There is material below. Print exactly the lines starting at the line with "F100W and L33T" and ending at the line with "Researcher: Binder K105", ends included, and no others.

Working data

_ _ _ _ _ _ _

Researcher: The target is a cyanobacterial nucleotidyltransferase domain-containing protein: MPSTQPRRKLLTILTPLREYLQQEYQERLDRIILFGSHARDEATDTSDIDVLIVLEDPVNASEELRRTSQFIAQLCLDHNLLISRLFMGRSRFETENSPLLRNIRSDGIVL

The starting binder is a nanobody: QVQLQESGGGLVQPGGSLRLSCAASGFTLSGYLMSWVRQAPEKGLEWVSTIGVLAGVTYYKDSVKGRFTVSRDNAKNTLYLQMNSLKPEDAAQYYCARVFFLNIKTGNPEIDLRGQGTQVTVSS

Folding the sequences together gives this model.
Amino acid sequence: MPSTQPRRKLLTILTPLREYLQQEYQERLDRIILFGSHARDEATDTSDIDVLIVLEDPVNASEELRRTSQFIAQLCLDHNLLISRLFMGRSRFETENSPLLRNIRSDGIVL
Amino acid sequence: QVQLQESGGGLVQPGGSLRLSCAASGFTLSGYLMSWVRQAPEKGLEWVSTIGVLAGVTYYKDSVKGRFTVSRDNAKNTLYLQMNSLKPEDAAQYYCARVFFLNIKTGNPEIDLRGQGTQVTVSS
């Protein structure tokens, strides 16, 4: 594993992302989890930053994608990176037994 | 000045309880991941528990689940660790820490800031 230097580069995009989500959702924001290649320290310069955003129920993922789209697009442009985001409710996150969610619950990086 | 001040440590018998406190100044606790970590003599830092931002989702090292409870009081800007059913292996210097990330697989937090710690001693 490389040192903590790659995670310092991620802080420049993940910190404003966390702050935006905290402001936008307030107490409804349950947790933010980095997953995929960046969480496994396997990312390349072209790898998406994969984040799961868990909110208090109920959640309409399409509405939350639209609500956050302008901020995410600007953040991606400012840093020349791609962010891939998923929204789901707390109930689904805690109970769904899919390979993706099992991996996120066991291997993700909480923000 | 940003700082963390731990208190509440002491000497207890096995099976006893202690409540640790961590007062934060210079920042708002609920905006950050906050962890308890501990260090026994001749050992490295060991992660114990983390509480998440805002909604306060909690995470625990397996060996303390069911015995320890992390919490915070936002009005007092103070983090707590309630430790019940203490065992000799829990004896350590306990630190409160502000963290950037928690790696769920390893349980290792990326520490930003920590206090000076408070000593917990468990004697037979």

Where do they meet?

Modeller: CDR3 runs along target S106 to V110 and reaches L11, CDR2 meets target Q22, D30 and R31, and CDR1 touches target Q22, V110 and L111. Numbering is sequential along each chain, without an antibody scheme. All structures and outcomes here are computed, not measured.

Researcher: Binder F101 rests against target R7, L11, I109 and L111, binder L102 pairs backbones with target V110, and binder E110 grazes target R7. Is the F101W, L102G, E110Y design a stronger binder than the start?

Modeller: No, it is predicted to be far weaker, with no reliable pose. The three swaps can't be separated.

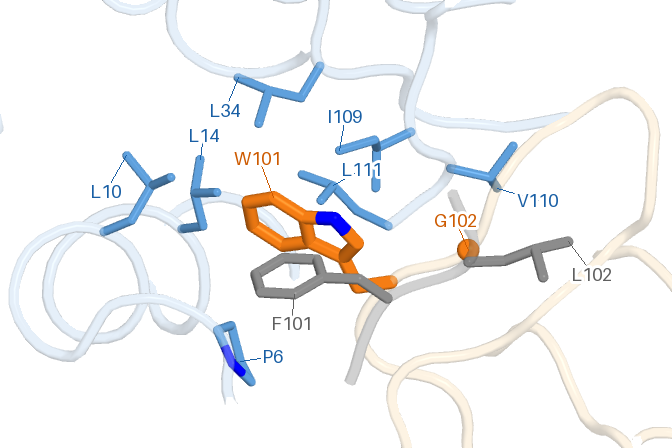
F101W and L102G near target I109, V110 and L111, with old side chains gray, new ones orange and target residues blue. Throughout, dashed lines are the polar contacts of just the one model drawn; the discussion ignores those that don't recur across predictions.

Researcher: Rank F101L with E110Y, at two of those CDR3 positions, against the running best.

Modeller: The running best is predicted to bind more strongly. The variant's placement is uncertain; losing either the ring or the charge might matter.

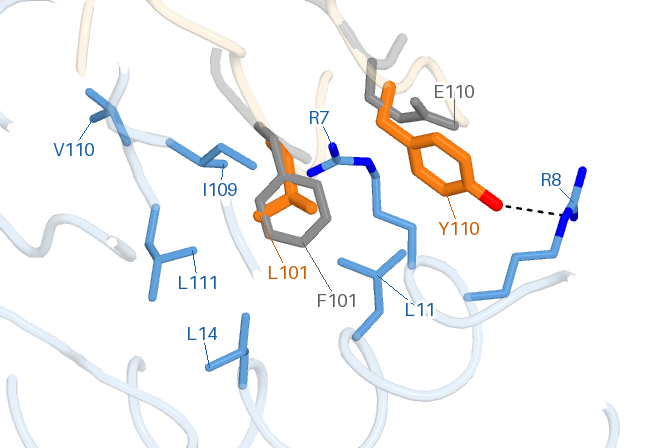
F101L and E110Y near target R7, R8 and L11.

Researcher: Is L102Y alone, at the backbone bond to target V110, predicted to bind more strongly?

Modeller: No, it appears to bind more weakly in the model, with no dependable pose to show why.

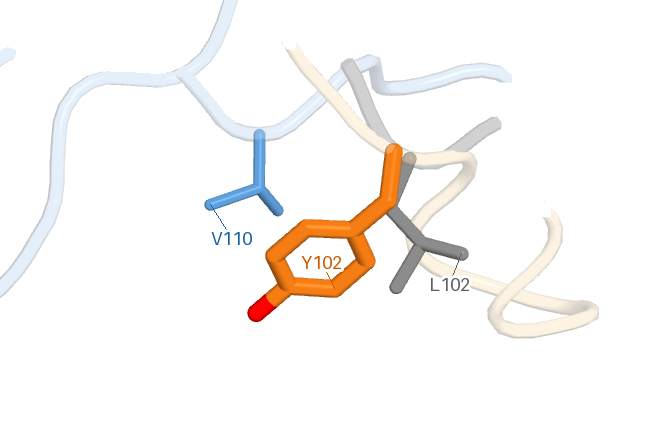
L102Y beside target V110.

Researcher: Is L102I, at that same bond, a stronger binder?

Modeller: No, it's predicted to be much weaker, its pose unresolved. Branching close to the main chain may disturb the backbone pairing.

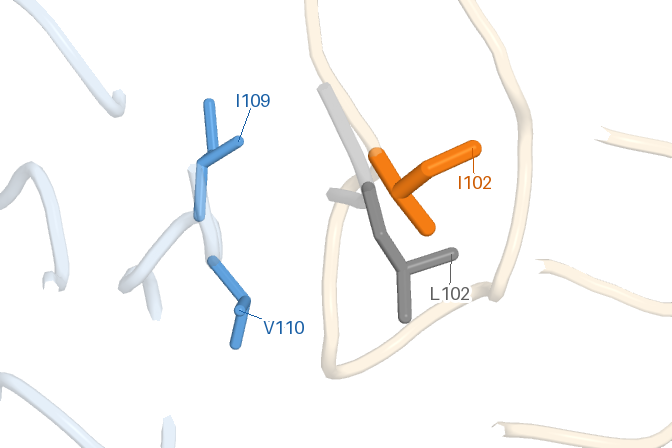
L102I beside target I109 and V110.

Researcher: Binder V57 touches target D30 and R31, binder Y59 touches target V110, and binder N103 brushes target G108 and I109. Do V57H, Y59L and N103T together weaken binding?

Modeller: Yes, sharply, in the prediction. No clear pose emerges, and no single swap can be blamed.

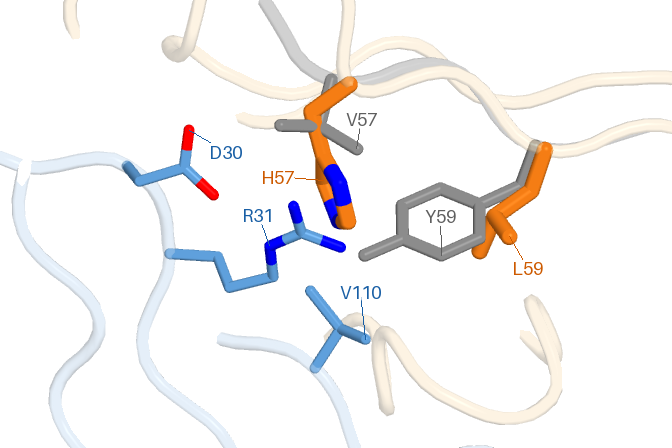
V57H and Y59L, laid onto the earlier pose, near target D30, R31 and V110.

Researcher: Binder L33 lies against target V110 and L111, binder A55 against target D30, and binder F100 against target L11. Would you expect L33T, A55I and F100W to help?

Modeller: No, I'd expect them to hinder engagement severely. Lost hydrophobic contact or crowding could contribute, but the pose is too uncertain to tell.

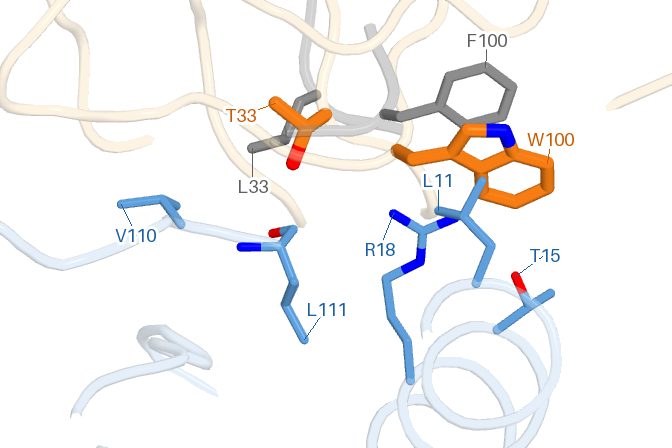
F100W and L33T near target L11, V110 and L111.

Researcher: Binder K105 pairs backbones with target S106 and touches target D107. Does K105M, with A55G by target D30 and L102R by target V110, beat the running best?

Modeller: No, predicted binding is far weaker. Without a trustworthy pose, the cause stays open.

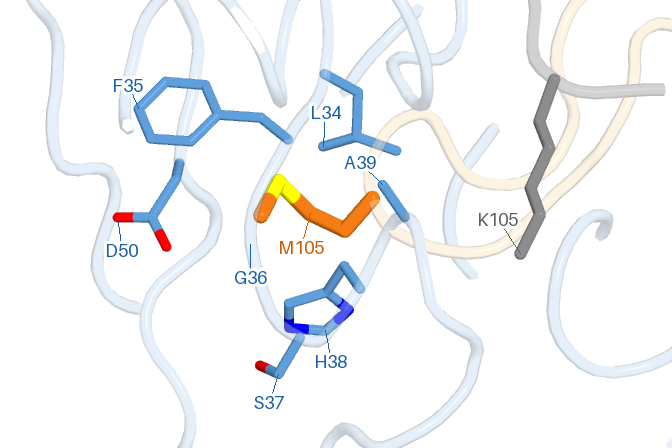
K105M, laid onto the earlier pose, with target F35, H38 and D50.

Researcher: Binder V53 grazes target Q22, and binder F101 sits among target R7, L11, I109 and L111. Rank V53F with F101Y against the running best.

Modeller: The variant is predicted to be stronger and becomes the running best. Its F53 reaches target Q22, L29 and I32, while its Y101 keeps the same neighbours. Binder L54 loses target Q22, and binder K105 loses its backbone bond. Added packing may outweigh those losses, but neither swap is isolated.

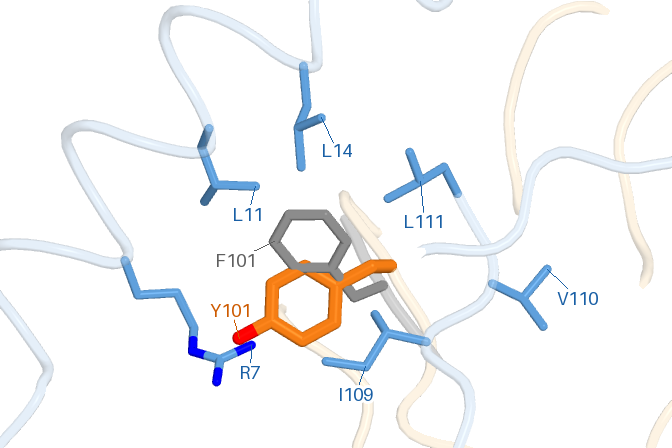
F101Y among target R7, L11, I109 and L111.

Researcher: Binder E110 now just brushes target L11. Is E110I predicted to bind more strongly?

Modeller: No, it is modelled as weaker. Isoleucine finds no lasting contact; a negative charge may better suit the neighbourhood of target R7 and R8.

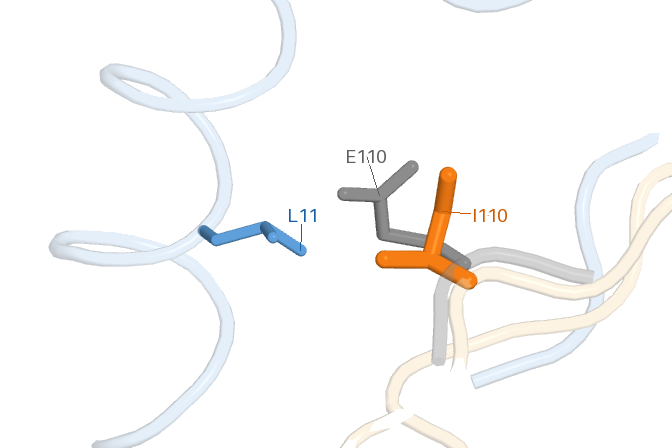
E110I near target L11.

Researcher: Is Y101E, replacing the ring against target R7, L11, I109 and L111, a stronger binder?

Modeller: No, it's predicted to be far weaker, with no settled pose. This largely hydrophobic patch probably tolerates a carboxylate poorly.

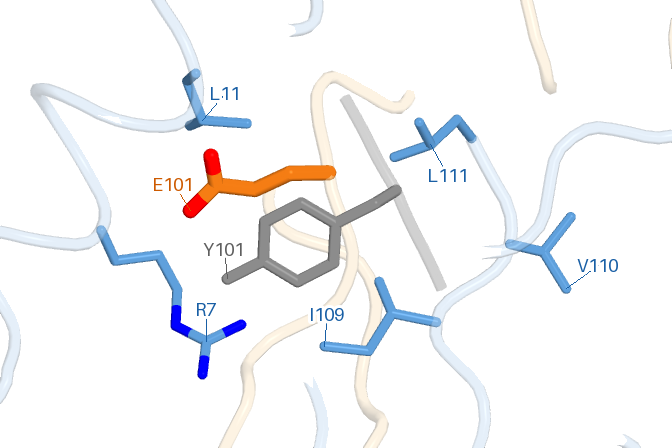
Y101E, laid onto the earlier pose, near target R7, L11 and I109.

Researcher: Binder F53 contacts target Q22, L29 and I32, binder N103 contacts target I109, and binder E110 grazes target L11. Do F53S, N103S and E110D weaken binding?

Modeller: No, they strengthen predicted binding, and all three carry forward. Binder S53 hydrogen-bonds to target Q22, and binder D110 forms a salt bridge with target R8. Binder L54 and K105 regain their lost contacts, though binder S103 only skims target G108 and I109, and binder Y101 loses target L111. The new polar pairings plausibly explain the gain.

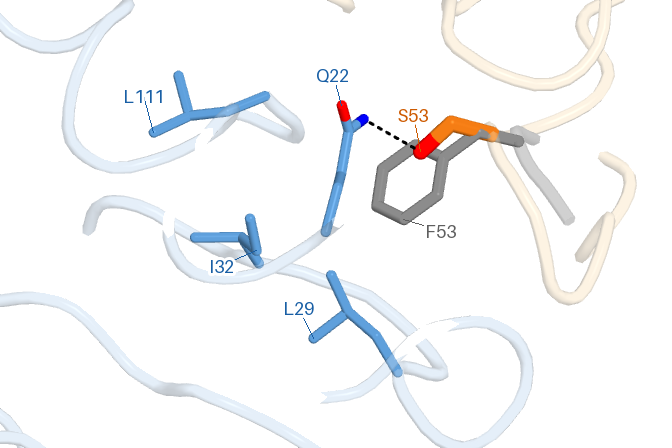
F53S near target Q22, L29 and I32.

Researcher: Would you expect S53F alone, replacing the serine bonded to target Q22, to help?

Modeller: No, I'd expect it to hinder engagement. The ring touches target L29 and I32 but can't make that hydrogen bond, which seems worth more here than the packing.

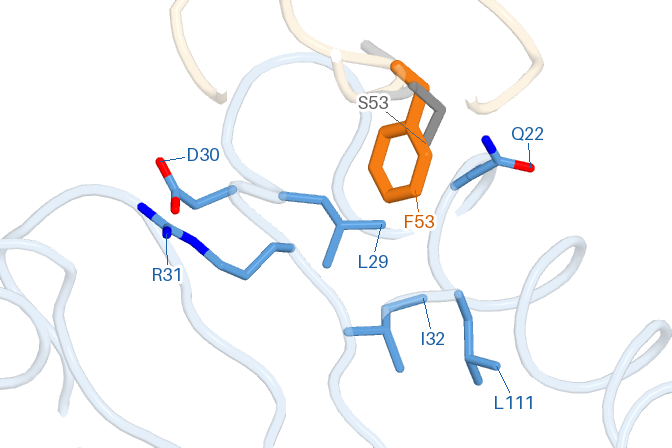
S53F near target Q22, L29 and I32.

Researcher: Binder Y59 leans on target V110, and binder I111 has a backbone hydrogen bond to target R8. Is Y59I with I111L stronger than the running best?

_ _ _ _ _ _ _

Problem solution
F100W and L33T near target L11, V110 and L111.

Researcher: Binder K105 pairs backbones with target S106 and touches target D107. Does K105M, with A55G by target D30 and L102R by target V110, beat the running best?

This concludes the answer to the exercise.